Provided information —

=====

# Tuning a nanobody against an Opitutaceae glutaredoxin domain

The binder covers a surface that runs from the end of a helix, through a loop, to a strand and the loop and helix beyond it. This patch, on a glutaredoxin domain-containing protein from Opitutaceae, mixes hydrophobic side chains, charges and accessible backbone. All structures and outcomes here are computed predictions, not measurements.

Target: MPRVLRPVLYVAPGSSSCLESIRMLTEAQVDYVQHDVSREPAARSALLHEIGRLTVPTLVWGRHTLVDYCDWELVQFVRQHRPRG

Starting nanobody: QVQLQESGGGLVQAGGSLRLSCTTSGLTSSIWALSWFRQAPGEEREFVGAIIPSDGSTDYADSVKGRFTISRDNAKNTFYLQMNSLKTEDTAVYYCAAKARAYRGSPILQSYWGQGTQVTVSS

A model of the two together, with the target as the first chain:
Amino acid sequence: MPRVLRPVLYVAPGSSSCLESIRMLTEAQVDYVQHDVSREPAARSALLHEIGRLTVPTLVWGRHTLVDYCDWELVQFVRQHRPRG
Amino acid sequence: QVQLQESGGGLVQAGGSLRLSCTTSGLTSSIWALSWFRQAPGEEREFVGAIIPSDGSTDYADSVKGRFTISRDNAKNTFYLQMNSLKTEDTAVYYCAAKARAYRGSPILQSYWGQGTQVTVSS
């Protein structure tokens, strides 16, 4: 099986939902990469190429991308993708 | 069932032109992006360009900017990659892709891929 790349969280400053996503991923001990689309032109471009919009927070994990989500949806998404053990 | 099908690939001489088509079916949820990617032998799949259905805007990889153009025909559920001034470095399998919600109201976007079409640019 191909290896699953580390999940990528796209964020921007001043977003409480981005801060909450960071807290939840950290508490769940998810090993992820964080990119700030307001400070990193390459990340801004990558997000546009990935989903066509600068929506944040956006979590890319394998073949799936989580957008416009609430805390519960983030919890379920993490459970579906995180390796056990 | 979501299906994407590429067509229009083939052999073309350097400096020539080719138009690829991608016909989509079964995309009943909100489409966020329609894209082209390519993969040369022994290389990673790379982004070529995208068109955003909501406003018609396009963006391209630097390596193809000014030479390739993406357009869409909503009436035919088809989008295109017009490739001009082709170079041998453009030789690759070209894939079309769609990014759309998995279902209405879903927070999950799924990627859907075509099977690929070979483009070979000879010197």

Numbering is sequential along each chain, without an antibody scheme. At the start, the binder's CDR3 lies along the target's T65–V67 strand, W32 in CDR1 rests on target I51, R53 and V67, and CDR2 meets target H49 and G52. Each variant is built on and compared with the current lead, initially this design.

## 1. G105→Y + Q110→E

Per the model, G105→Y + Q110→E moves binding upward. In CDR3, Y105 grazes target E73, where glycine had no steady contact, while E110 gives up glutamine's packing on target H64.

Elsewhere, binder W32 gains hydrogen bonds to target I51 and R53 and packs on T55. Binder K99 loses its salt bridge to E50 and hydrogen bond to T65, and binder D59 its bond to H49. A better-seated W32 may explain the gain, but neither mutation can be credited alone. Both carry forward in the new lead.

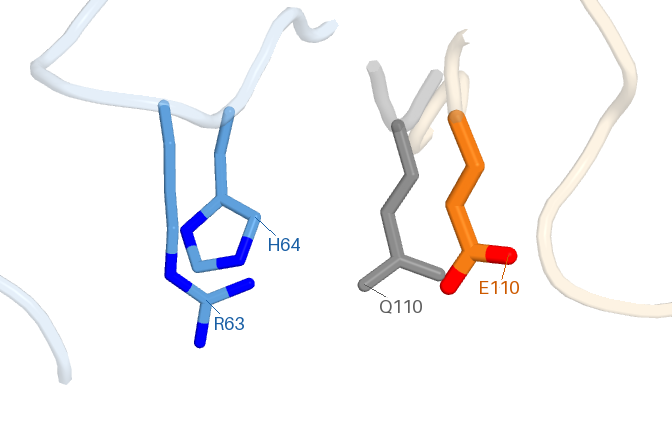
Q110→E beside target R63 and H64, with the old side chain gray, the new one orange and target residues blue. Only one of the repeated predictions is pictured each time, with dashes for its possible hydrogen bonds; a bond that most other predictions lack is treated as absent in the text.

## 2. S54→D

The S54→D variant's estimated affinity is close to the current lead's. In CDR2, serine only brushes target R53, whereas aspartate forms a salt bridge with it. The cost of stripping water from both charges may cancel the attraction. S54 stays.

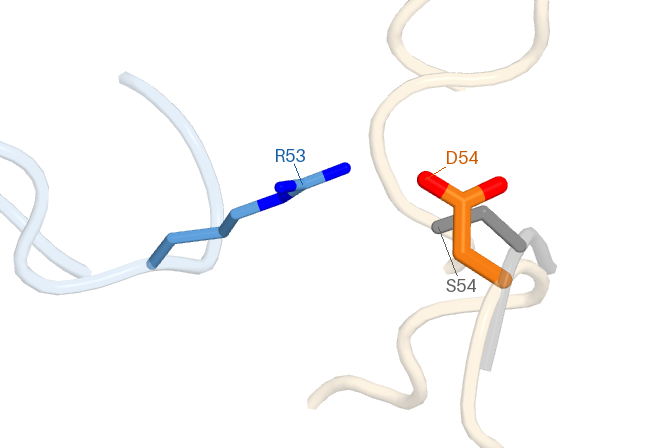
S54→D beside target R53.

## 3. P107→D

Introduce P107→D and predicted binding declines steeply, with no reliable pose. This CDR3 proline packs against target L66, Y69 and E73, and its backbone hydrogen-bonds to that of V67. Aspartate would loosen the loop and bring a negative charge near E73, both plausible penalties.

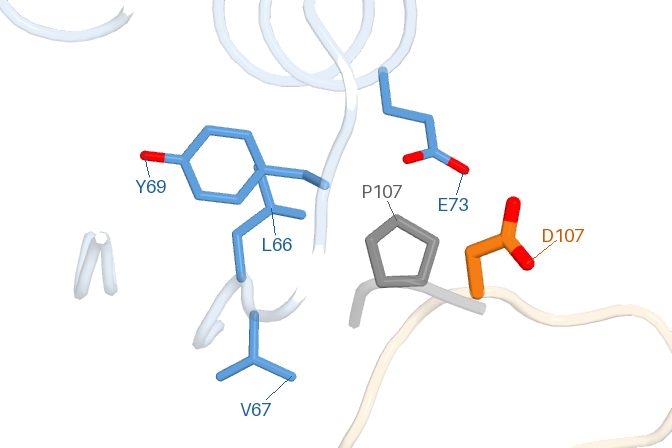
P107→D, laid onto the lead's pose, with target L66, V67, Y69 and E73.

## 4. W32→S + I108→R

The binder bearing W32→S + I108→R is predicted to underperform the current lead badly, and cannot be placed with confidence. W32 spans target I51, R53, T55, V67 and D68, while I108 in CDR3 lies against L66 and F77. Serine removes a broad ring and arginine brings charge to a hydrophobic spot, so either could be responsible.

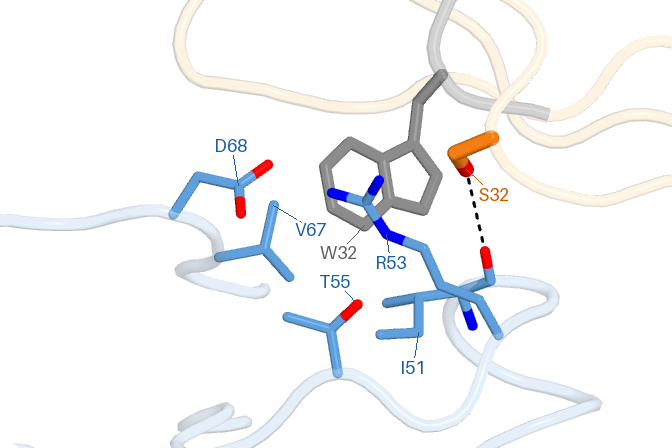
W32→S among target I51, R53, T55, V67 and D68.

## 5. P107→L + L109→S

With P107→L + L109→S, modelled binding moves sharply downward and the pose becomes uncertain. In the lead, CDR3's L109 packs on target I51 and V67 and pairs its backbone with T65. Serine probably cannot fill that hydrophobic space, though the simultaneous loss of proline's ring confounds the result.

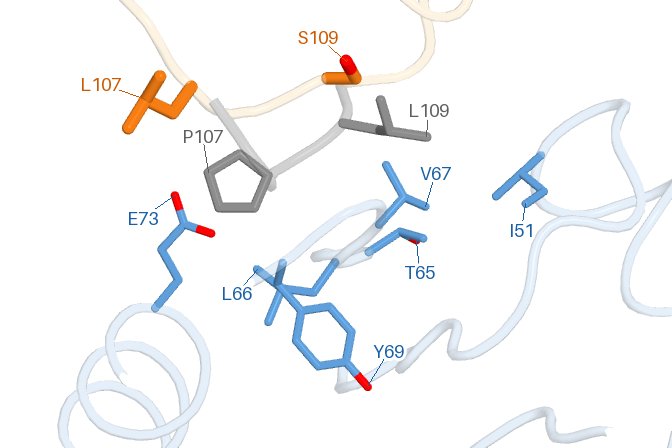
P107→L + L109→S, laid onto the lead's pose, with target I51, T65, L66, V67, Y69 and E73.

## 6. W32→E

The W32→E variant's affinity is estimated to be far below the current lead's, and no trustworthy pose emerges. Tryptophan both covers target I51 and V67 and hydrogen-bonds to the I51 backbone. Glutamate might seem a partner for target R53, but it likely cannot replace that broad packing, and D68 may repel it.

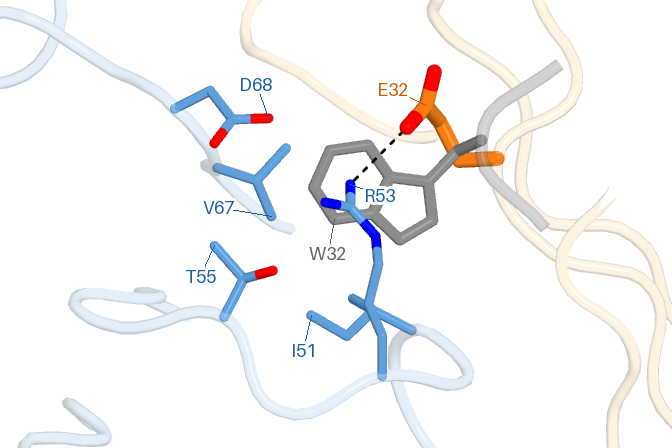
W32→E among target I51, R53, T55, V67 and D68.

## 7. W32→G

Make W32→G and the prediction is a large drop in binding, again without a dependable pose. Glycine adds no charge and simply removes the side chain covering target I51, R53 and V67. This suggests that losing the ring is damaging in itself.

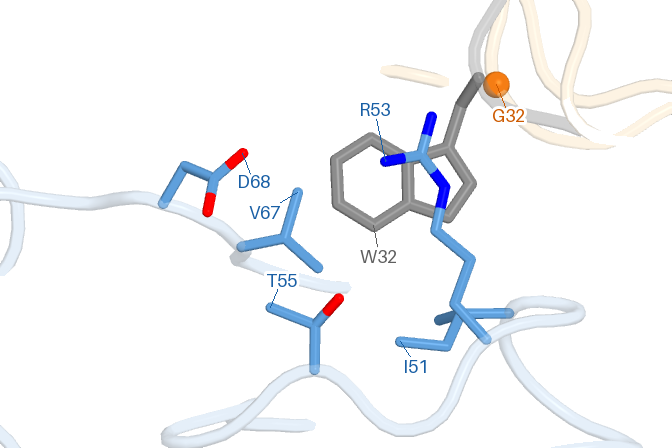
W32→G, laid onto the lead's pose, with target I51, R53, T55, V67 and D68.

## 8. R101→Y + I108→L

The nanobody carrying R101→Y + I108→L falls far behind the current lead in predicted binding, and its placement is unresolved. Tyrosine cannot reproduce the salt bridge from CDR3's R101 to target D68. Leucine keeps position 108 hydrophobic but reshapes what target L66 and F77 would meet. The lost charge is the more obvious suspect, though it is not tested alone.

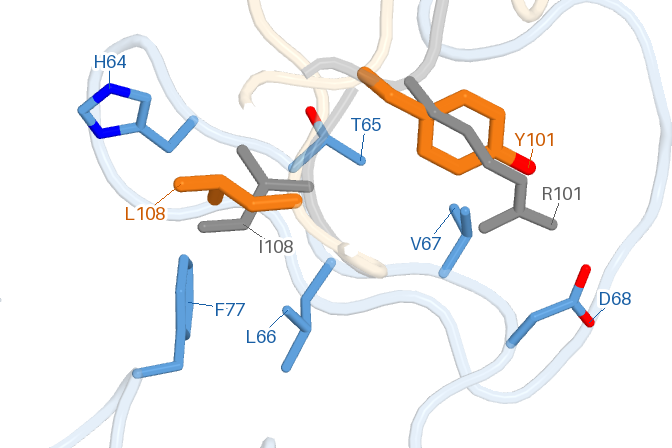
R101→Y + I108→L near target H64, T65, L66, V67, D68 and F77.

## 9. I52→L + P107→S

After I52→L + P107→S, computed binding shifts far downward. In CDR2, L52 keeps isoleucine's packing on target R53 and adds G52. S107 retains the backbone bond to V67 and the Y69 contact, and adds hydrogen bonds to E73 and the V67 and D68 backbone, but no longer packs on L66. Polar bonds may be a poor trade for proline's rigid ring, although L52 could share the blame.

=====

What you should do — With the pictures removed, print only the lines starting at the line that has "## 2. S54→D" and ending at the line that has "## 3. P107→D", both ends included, exactly as they stand above.

Written reply —
## 2. S54→D

The S54→D variant's estimated affinity is close to the current lead's. In CDR2, serine only brushes target R53, whereas aspartate forms a salt bridge with it. The cost of stripping water from both charges may cancel the attraction. S54 stays.

S54→D beside target R53.

## 3. P107→D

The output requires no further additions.